### WORK TO COMPLETE
Go through the entries below and work out how many lines include "cannot"; give only that number.

### DATASET CONTENT

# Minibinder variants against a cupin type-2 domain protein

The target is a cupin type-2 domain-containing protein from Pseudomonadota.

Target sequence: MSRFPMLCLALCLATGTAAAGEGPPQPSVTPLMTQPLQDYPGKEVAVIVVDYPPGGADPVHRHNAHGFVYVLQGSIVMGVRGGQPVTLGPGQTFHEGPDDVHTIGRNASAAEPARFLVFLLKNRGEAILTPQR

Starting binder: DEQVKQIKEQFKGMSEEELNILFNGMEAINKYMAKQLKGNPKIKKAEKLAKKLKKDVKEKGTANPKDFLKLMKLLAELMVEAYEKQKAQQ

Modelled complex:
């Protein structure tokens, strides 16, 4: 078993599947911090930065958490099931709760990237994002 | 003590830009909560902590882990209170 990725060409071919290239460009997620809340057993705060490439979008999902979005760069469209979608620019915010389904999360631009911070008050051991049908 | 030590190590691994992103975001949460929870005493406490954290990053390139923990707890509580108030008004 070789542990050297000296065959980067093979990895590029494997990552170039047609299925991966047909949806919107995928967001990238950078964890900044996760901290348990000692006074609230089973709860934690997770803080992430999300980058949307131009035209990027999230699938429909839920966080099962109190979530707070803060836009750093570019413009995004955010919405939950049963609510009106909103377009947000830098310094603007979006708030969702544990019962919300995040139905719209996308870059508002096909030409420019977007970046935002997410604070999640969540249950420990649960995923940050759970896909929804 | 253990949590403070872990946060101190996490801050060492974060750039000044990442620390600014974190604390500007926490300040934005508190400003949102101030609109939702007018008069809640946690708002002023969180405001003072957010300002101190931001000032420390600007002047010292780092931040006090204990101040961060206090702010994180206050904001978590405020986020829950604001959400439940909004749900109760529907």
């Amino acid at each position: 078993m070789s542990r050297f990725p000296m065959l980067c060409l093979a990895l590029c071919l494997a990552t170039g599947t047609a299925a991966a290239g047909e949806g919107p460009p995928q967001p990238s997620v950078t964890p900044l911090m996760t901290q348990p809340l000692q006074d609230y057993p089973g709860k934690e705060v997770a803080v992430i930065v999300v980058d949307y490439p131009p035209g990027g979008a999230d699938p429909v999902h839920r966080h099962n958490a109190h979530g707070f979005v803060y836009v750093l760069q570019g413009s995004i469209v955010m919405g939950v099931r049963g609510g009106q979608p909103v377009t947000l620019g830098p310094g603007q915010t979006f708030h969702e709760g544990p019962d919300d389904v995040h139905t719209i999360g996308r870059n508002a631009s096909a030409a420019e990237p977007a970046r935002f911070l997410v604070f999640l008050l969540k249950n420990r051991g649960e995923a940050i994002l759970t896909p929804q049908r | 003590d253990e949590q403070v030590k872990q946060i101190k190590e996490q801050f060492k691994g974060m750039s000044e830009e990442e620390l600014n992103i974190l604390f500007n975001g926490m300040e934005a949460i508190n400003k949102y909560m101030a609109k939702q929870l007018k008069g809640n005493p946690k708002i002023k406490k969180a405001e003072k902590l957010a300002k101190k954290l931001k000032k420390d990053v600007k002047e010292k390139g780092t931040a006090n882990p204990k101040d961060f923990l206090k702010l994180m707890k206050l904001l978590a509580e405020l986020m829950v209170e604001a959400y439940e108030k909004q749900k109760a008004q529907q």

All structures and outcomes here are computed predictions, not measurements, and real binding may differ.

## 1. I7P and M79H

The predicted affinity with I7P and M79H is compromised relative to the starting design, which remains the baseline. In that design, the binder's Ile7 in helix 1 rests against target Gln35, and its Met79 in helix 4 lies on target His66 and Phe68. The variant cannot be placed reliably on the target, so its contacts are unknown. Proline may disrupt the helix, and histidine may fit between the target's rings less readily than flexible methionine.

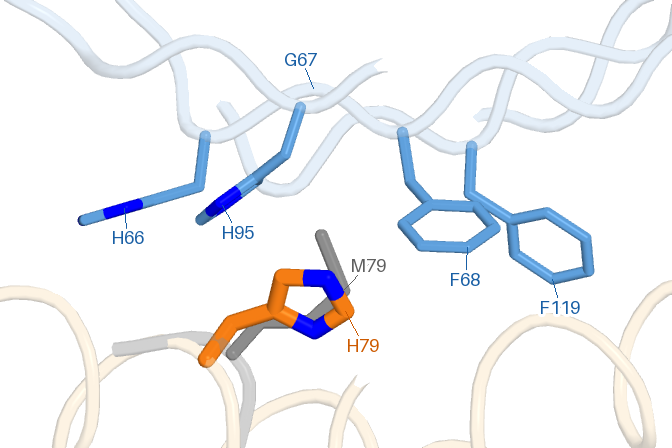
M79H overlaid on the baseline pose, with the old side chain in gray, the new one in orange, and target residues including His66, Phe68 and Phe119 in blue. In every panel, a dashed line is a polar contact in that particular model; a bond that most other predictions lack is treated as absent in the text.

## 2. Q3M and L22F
==
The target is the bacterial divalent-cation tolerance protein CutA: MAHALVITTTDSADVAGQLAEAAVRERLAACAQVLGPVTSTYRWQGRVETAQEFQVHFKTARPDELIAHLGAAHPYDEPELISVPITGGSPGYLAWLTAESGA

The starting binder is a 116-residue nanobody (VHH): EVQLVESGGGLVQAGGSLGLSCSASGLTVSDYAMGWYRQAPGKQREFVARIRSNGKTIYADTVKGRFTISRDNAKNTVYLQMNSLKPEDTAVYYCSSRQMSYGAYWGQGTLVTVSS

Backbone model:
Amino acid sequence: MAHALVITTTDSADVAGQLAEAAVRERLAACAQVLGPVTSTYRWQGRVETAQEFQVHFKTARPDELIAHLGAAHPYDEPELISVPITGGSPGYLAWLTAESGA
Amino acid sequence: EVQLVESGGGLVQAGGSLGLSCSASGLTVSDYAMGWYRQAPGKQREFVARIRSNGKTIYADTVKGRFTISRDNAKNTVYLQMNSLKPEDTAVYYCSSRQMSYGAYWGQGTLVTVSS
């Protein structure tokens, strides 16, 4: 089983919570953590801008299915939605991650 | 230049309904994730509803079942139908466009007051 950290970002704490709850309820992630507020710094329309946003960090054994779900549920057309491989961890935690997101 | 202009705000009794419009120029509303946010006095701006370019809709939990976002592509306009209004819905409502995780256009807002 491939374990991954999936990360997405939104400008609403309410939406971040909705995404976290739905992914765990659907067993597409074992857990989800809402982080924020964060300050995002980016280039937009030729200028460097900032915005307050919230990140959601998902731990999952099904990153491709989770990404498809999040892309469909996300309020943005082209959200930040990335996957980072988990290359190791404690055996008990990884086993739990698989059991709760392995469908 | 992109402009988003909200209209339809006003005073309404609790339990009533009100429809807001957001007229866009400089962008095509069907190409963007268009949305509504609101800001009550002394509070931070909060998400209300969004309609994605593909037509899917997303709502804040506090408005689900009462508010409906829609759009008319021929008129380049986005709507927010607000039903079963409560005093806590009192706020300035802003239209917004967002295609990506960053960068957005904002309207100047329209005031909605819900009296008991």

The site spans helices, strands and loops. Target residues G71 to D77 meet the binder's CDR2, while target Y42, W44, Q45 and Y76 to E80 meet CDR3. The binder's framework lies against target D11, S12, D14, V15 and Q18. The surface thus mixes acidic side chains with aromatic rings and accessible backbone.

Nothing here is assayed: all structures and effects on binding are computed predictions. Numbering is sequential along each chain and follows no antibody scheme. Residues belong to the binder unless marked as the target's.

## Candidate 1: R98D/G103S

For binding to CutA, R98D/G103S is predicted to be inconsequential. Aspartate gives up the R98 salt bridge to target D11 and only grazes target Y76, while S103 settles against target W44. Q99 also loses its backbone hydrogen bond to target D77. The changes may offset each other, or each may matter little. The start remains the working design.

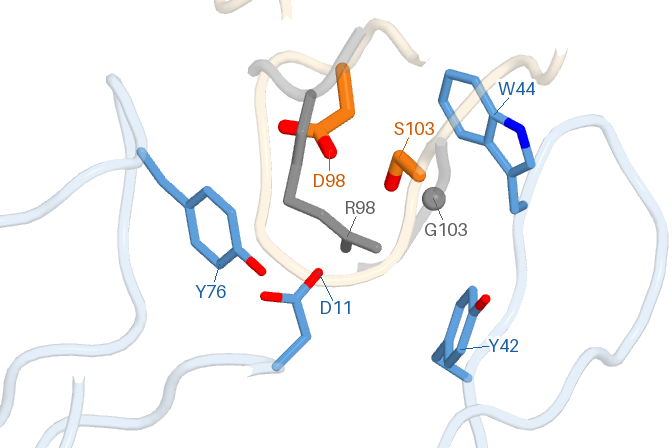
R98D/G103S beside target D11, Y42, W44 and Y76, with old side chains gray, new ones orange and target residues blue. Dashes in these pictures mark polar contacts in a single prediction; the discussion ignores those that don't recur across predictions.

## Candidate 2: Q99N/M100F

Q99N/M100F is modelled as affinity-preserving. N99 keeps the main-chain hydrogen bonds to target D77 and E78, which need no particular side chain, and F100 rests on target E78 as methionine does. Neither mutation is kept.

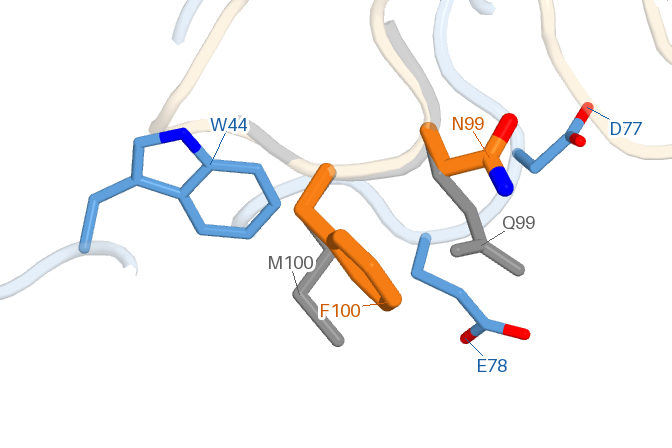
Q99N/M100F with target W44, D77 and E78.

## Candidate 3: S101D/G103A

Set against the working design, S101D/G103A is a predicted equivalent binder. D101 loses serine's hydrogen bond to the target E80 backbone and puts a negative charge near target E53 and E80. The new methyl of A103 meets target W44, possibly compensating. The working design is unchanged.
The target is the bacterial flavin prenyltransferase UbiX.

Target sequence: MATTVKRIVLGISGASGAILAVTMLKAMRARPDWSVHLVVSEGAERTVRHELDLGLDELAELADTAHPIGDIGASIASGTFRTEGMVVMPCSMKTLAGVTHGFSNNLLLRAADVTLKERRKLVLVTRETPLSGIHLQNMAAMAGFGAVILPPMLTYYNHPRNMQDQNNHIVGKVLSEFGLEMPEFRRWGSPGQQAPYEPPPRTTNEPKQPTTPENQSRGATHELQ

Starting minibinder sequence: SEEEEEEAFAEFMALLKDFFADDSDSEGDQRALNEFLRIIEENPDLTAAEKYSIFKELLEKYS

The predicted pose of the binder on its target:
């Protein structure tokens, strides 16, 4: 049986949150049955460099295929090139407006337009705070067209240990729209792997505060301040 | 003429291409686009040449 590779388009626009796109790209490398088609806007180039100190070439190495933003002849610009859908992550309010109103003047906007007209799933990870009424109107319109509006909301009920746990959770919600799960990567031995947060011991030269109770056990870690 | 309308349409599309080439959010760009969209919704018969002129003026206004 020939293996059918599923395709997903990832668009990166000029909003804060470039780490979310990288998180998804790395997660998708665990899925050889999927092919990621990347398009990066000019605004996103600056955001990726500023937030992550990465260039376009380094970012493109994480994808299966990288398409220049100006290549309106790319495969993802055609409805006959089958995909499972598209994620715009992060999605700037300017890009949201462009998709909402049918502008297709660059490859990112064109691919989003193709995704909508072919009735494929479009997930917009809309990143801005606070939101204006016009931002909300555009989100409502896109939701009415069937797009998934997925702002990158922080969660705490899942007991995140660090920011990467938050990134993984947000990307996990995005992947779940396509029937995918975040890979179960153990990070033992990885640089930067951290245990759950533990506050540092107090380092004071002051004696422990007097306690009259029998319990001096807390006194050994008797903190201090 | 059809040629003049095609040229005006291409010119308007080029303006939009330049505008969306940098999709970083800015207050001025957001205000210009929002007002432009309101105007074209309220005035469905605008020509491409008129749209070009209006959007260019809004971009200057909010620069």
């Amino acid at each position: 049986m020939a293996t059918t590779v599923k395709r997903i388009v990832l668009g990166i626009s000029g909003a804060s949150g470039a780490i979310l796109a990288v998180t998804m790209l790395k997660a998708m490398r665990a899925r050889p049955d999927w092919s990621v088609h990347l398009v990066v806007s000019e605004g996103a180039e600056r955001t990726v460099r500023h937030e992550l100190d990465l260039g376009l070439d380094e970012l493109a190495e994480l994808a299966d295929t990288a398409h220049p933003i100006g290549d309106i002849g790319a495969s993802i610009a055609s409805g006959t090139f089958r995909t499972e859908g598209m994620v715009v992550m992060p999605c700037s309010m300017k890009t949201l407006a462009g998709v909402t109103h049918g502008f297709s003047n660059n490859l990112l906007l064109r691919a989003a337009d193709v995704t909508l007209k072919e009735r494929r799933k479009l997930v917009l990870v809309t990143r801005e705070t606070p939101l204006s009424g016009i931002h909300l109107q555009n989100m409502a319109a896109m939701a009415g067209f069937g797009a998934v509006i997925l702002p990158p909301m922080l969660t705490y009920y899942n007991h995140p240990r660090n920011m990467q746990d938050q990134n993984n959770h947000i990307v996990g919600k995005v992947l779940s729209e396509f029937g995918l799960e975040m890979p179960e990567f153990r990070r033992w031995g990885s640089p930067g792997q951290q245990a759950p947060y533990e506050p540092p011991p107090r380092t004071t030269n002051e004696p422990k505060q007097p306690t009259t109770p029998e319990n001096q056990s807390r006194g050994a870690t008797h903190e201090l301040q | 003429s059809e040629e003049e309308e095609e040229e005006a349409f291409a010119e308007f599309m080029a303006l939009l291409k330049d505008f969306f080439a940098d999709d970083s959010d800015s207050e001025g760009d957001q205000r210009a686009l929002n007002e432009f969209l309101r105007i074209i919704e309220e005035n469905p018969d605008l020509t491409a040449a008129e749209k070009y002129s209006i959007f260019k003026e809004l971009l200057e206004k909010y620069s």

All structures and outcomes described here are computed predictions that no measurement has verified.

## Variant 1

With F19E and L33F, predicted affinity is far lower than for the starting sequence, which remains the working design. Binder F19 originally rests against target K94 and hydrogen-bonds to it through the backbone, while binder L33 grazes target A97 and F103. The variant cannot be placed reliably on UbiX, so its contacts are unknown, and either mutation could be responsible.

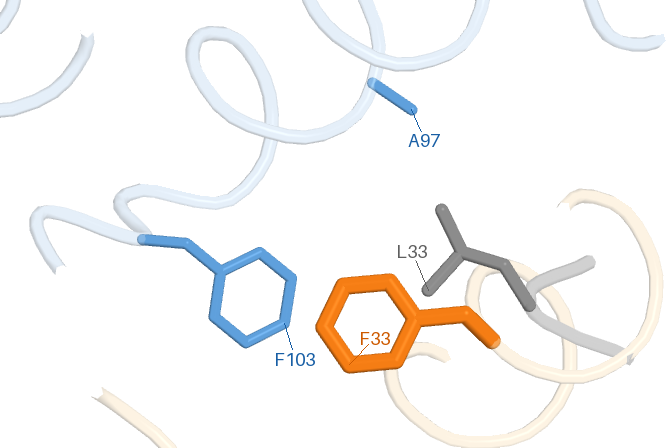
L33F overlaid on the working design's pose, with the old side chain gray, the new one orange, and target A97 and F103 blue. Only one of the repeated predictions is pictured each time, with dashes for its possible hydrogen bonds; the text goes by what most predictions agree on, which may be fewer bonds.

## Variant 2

### RESULT OF THIS EXERCISE
2